■ **Exercise details**: Nothing outside the lines below from the one containing "## 4. Q54N/E101S" through the one containing "## 5. F32M/S33G" is to be printed; print those exactly, ends included, and drop the pictures.

■ **Data**:
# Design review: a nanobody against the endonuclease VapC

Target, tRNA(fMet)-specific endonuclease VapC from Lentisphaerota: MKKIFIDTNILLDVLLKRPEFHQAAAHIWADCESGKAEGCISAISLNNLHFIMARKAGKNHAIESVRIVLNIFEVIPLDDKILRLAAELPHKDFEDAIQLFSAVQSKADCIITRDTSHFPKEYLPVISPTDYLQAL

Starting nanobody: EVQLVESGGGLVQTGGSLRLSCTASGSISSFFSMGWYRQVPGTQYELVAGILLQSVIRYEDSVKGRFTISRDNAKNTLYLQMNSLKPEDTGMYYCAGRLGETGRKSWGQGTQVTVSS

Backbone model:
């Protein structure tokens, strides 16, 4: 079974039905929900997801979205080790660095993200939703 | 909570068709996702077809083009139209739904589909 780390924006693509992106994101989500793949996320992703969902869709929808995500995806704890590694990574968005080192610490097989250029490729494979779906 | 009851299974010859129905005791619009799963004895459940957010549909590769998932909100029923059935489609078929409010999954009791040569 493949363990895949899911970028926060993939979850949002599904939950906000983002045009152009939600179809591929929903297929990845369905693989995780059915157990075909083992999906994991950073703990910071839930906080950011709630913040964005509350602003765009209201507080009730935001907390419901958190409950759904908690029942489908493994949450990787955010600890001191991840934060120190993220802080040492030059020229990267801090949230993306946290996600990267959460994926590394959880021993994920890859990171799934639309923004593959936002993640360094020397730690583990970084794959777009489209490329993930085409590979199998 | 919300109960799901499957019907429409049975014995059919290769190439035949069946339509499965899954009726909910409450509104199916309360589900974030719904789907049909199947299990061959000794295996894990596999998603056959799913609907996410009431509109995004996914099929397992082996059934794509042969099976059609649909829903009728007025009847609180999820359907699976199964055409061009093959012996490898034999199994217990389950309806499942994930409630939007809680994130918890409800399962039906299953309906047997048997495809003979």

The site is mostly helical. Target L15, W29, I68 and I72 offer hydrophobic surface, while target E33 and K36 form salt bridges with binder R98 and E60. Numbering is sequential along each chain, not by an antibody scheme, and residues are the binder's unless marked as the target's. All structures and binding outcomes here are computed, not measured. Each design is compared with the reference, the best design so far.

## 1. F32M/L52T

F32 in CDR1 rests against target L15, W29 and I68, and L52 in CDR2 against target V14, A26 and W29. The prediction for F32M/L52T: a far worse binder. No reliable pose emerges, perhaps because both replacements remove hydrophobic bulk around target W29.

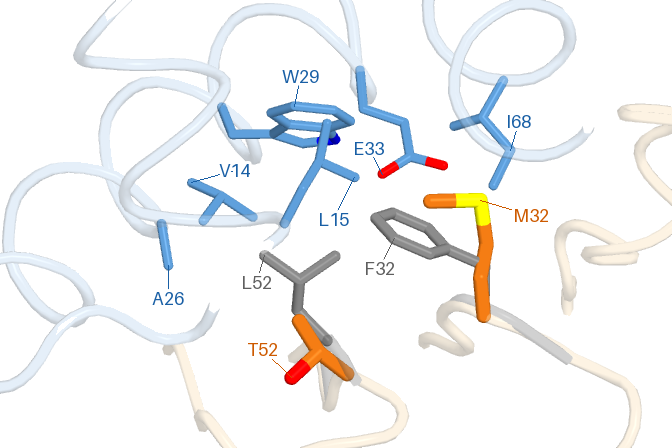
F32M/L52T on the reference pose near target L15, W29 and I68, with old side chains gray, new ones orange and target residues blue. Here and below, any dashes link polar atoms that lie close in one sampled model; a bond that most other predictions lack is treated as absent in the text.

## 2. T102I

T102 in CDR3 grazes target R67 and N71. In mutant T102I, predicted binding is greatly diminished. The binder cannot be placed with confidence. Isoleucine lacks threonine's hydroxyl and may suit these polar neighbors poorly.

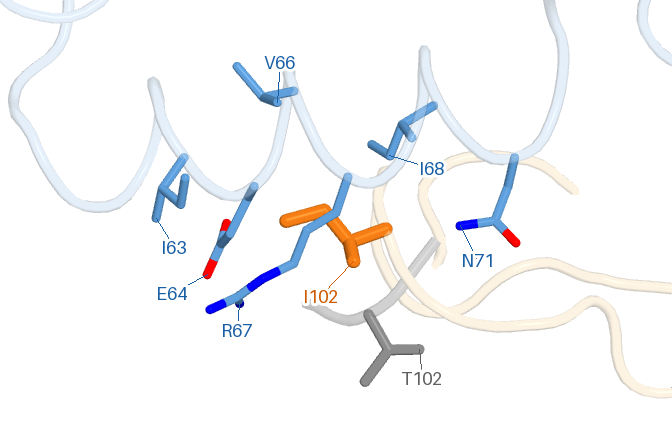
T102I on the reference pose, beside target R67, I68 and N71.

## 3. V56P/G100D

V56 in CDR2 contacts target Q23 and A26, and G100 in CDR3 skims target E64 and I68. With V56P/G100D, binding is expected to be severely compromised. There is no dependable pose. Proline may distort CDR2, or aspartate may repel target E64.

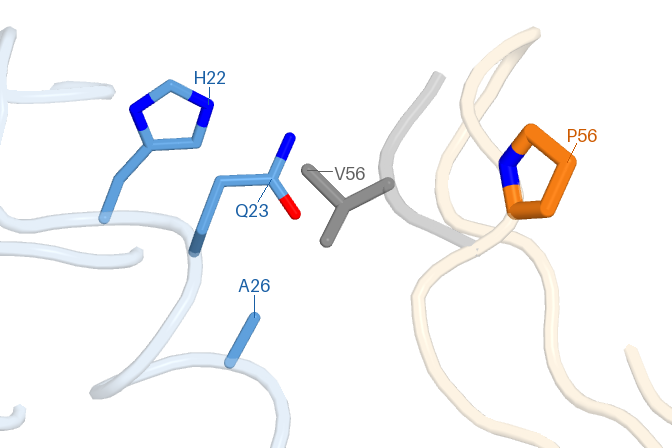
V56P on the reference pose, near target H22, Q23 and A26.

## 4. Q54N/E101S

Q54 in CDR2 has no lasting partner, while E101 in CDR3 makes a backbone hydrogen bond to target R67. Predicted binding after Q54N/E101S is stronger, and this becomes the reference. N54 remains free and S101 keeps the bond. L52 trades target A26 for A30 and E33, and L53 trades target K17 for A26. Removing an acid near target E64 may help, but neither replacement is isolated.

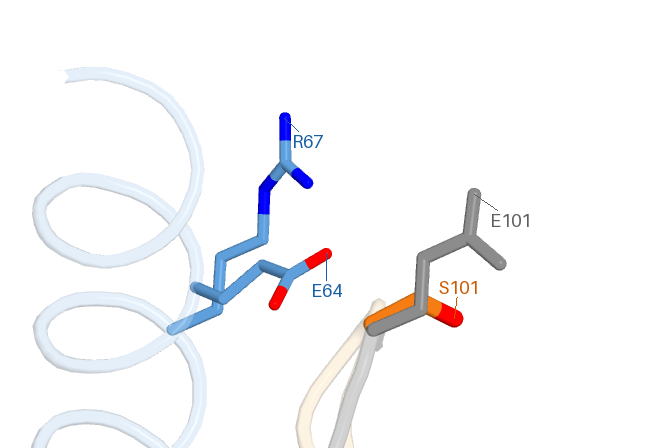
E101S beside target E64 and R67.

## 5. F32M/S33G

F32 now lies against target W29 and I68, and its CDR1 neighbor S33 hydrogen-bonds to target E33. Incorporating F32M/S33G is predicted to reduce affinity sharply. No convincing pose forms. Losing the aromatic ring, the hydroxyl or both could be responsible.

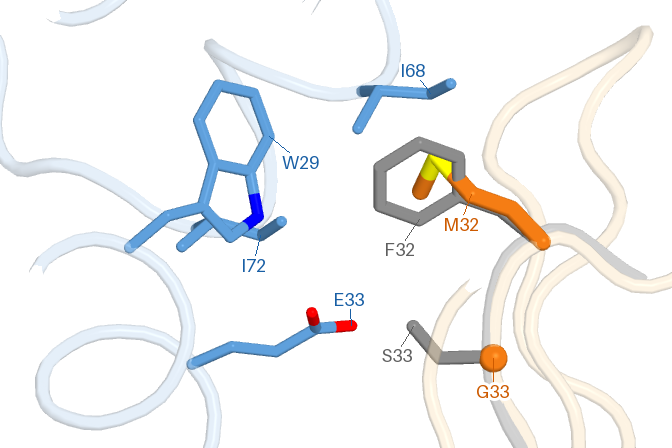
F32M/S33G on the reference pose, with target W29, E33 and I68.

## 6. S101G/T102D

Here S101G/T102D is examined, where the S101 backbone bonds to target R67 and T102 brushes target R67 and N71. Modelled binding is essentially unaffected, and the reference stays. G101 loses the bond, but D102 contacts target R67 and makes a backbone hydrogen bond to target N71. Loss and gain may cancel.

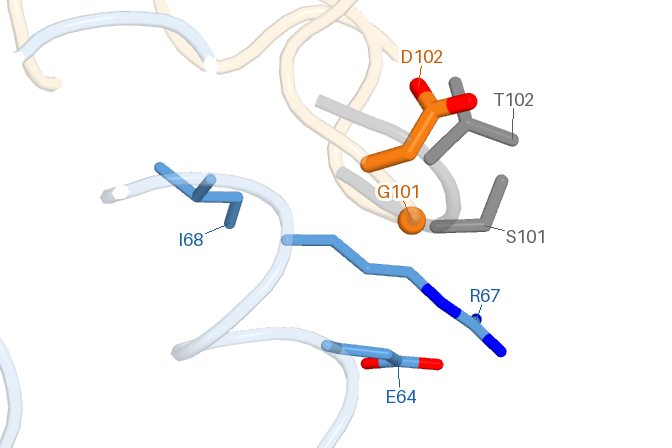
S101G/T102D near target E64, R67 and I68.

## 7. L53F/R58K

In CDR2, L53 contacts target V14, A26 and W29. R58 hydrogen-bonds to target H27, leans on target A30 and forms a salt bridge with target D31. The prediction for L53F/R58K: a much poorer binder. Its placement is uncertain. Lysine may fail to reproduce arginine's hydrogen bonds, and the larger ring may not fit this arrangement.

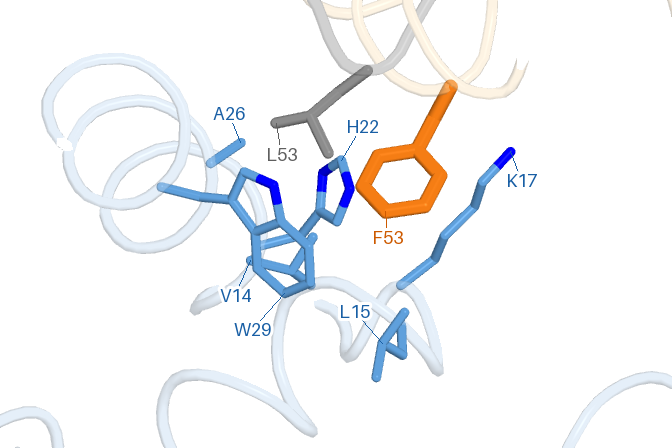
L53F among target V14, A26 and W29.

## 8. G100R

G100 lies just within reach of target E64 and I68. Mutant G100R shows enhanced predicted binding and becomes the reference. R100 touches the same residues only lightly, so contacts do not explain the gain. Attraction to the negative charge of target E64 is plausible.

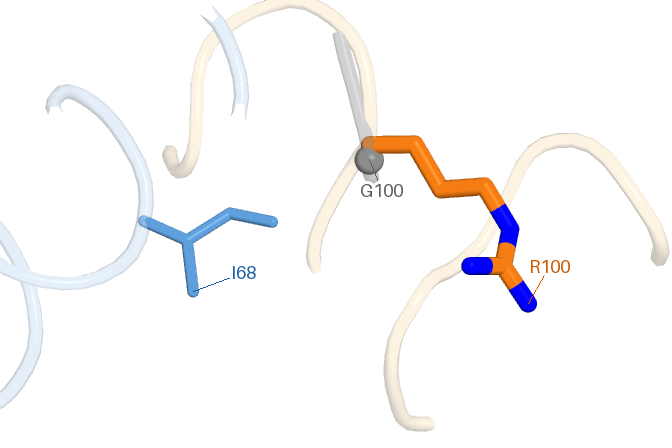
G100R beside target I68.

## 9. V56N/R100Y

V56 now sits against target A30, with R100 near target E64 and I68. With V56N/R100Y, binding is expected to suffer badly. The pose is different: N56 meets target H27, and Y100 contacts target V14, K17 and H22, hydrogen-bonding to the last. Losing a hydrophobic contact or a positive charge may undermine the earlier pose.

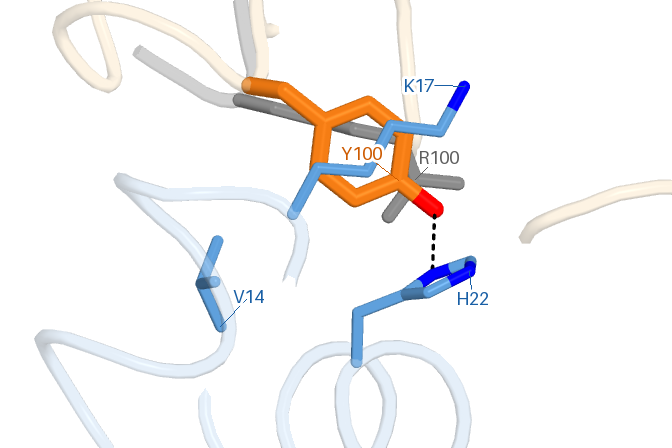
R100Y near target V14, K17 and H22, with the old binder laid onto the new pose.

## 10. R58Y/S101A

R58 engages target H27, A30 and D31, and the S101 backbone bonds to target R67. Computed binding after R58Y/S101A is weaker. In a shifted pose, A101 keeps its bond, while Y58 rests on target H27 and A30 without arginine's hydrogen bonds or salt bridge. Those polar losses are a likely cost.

■ **Written reply**:
## 4. Q54N/E101S

Q54 in CDR2 has no lasting partner, while E101 in CDR3 makes a backbone hydrogen bond to target R67. Predicted binding after Q54N/E101S is stronger, and this becomes the reference. N54 remains free and S101 keeps the bond. L52 trades target A26 for A30 and E33, and L53 trades target K17 for A26. Removing an acid near target E64 may help, but neither replacement is isolated.

E101S beside target E64 and R67.

## 5. F32M/S33G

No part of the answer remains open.